The Train in the Night is about the distress of his loss, but it’s about an awful lot more than that, too; the catastrophe has given Nick the opportunity to explore, at length and with enormous intelligence, the subject of taste. (I can’t call him “Coleman,” by the way, even though that’s what you’re supposed to do when writing about books, as though every writer is a lowly grunt in some literary army, and critics are officers, barking orders.) A couple of years ago, I told you all to read Carl Wilson’s brilliant little book about Celine Dion, Let’s Talk About Love: A Journey to the End of Taste, in the 33⅓ series, although I don’t suppose you bothered. Well, Carl Wilson and Nick Coleman would find a lot to talk about other than love, although they’d probably get on to that in the end. Wilson wrote about whether taste can ever be trusted, or whether it’s always the product of sociology and psychology and geography. Nick’s book is about that too, but his brief is wider, and there’s an urgent personal involvement. Taste here is a complicated edifice that has been under construction since the early 1970s, and it’s now in danger of collapsing—not just because Nick’s relationship with his stuff has had to change, but because, in the new digital world, just about every form of engagement with art is up for reevaluation. What will it mean, when we all have access to every worthwhile piece of music ever made, and none of us own any of it, and none of us have had to save up for it, to choose between one album and another, to leave our homes to obtain it, even? Does that make us all the same? And what happens when your libraries disappear into one of Apple’s clouds, young people? How will you decide who to have sex with then, eh?

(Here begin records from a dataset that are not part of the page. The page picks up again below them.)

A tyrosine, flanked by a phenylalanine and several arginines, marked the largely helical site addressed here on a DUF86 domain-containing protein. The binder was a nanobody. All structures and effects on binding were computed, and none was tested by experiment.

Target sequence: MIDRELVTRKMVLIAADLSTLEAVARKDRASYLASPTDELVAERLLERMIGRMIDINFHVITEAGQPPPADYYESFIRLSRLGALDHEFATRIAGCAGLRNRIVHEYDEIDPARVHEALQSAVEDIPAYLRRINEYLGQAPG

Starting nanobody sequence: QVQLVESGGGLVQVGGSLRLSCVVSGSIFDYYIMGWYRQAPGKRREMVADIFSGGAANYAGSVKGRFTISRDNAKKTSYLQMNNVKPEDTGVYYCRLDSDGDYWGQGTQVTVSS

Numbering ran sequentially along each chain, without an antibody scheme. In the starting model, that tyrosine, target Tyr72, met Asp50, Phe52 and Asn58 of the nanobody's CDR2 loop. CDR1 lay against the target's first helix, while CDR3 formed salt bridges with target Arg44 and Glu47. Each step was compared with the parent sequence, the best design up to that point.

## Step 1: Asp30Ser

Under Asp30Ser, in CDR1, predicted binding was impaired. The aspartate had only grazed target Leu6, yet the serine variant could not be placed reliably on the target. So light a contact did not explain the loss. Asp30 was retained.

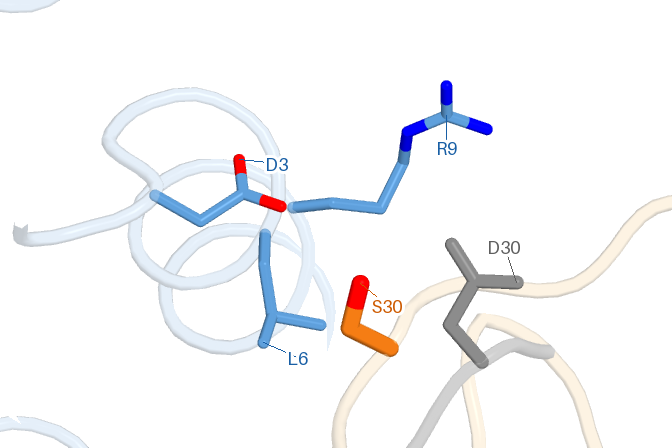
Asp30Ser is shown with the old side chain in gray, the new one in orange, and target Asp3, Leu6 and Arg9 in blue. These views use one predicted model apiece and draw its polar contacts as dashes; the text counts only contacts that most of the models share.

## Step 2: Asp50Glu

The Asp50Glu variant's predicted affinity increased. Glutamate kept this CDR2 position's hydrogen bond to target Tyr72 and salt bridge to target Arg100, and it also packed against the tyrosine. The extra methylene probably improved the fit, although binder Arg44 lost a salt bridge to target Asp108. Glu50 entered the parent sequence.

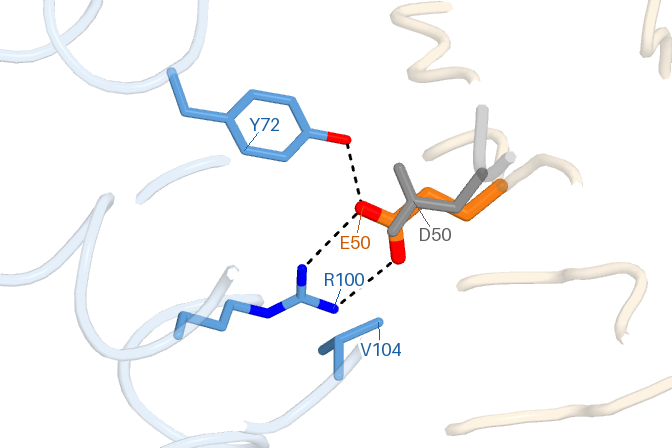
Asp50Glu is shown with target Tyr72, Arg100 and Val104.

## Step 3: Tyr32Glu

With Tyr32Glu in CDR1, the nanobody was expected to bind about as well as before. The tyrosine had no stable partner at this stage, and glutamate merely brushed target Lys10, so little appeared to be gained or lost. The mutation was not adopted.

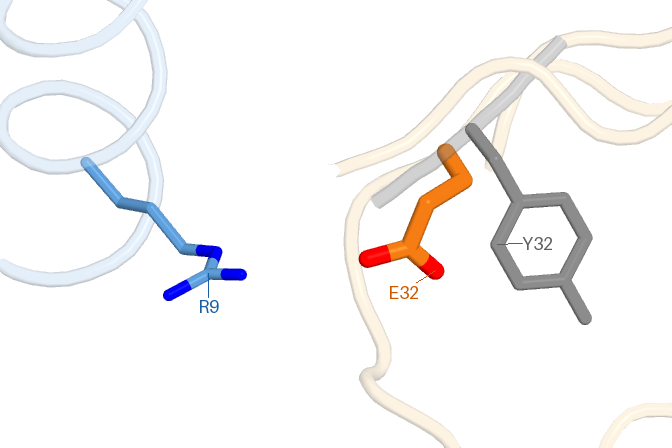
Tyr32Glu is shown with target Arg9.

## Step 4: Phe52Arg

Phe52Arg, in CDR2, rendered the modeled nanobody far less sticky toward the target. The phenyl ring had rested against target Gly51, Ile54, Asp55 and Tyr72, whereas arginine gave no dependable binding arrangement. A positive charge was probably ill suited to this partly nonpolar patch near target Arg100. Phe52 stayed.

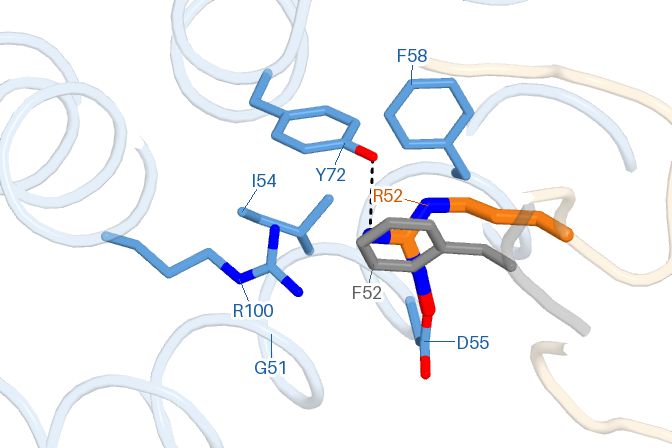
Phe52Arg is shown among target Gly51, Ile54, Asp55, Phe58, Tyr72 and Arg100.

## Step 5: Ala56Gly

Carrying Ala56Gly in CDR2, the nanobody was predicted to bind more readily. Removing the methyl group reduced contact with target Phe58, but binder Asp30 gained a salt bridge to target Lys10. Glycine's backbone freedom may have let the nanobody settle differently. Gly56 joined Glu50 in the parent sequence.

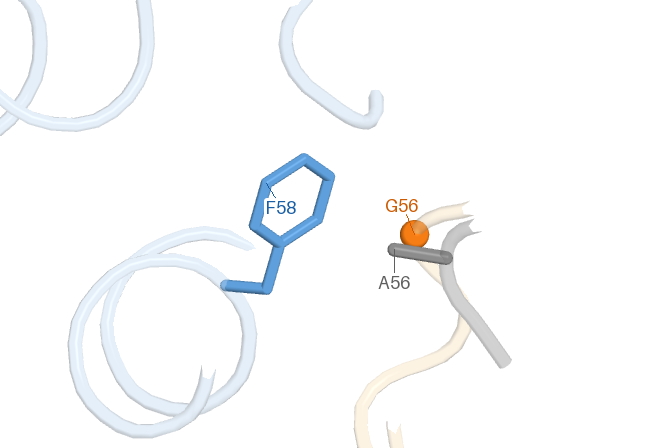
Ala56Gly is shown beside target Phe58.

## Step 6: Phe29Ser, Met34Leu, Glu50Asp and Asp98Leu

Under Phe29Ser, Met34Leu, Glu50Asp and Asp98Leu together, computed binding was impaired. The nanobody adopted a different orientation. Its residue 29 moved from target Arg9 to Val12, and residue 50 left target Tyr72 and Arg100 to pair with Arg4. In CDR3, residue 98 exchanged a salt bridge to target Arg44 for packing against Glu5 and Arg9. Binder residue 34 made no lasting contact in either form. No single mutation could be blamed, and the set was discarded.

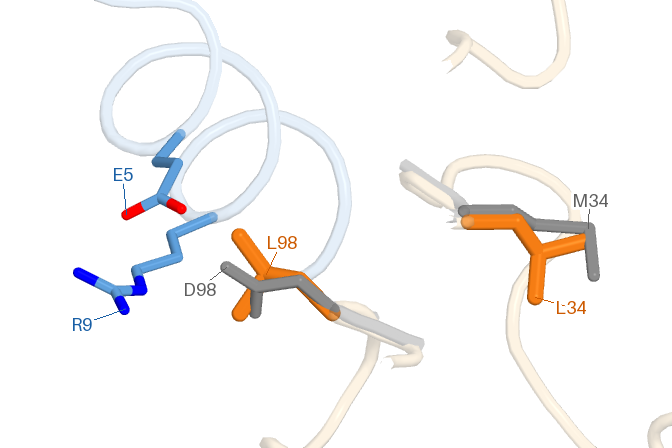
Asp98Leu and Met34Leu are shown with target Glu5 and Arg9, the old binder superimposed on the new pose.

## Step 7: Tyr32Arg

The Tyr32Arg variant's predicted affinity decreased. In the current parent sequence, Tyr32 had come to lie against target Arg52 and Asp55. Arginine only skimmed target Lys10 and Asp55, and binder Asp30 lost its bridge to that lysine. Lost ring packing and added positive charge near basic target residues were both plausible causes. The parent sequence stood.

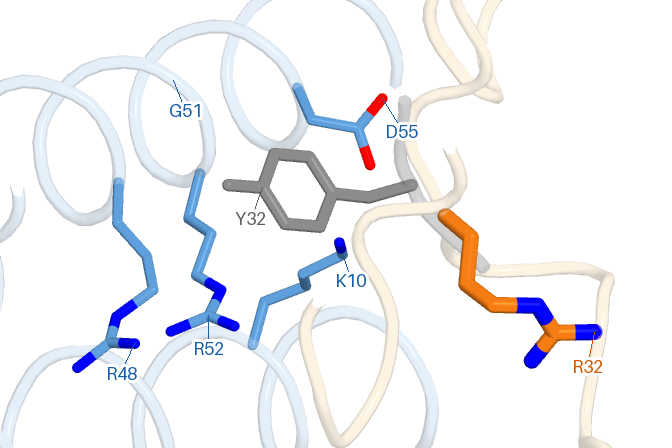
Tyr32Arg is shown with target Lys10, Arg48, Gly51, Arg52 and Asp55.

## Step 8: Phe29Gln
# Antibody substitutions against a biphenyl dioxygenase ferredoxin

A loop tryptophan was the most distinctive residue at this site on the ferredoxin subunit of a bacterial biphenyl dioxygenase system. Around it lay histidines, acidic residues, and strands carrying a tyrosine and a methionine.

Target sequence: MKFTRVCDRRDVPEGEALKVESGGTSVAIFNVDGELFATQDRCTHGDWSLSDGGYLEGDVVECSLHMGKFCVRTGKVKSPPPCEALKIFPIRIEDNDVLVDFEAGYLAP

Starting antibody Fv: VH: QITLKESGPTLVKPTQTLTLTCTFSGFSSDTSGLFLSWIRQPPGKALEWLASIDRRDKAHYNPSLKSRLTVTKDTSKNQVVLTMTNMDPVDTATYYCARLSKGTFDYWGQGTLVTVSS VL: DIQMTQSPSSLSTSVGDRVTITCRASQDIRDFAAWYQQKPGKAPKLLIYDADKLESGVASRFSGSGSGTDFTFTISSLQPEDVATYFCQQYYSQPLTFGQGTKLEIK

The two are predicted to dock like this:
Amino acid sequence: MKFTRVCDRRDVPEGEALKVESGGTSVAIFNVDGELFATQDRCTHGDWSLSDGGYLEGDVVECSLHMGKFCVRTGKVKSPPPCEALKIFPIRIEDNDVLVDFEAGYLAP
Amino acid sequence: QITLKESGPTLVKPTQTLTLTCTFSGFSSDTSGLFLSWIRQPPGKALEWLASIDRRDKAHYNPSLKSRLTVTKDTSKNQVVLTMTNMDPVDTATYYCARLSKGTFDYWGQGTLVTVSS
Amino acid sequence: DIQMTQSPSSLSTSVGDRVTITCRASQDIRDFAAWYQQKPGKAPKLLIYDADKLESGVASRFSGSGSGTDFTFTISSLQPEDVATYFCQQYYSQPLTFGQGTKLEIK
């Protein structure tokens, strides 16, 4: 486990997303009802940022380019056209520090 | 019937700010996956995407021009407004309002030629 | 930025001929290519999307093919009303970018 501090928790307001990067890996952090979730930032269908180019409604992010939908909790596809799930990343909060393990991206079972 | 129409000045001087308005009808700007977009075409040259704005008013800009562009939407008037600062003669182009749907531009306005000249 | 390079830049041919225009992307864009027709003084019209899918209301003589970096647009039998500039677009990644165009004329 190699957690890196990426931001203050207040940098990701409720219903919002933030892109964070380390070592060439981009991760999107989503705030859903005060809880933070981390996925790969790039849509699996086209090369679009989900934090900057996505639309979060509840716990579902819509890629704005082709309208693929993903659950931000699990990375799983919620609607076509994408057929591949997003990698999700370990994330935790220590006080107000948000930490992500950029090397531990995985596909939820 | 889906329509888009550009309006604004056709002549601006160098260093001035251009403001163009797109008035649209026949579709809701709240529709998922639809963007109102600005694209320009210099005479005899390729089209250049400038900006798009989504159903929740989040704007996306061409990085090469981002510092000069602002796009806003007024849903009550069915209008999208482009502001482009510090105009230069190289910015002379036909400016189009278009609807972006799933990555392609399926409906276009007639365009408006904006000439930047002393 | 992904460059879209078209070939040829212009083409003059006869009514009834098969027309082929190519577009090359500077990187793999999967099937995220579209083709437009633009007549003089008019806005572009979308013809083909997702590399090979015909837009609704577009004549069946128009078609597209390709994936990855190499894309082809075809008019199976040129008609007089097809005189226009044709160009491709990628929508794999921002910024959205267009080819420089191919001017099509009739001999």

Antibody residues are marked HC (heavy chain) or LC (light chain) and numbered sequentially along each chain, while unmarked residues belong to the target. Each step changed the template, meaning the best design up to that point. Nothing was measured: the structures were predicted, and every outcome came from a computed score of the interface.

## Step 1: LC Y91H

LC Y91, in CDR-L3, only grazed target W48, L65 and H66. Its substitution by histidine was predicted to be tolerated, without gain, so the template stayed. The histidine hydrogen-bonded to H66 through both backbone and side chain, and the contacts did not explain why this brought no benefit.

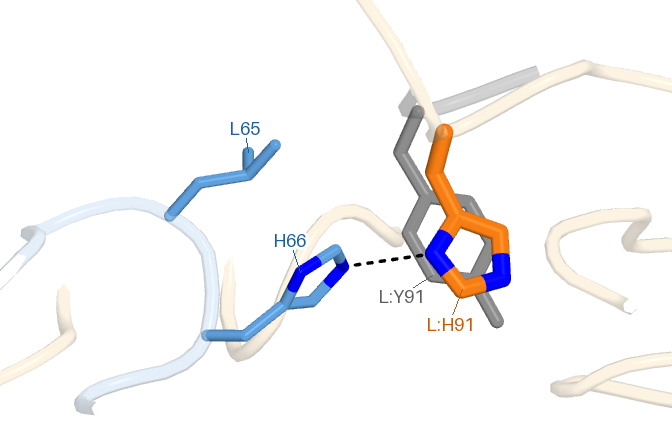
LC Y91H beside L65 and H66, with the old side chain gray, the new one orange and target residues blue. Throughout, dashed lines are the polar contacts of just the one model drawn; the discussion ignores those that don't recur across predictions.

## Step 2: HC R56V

Sorry. The Train in the Night doesn’t contain the answers to these questions, and it doesn’t as
k all of them, but this is the sort of thing it makes you think of. All that plus a fantastic description of the instrumentation on “I Heard It Through the Grapevine,” and glancing, delicate examinations of a family under stress, and meditations on aging and mortality and grief… And on the back cover, there is a photograph of a plastic carrier bag that I never thought I’d see again. It’s not that I’d spent a great deal of time lamenting its absence from my life, you understand, but I did get a little pang when I turned the book over. (There is a French author whose name I am supposed to invoke here, but I don’t suppose a plastic carrier bag can be a biscuit. Or maybe it can. Maybe the whole point of the biscuit is that it can be a carrier bag, if you want. I’m not about to read some enormous novel sequence in order to find out, though.) The plastic carrier bag belonged to a very good independent record-shop in the university city where Nick and I used to live, and I used to see and hold one several times a week. I have often wondered why we insist on taking photographs of places we go to once in our lives, and ignore the places we go to every day of the week; the everyday places are the ones you miss, when they go—and everything goes, in the end. Right. That’s it. When I go to buy milk from the corner store this weekend, I’m taking a camera with me. I hope this book is published in your country, wherever you live. If not, you should move to England, although if you haven’t read Carl Wilson’s book when I told you to, you’re hardly likely to emigrate under instruction. Could you at least check for it on Amazon? Is that too much to ask?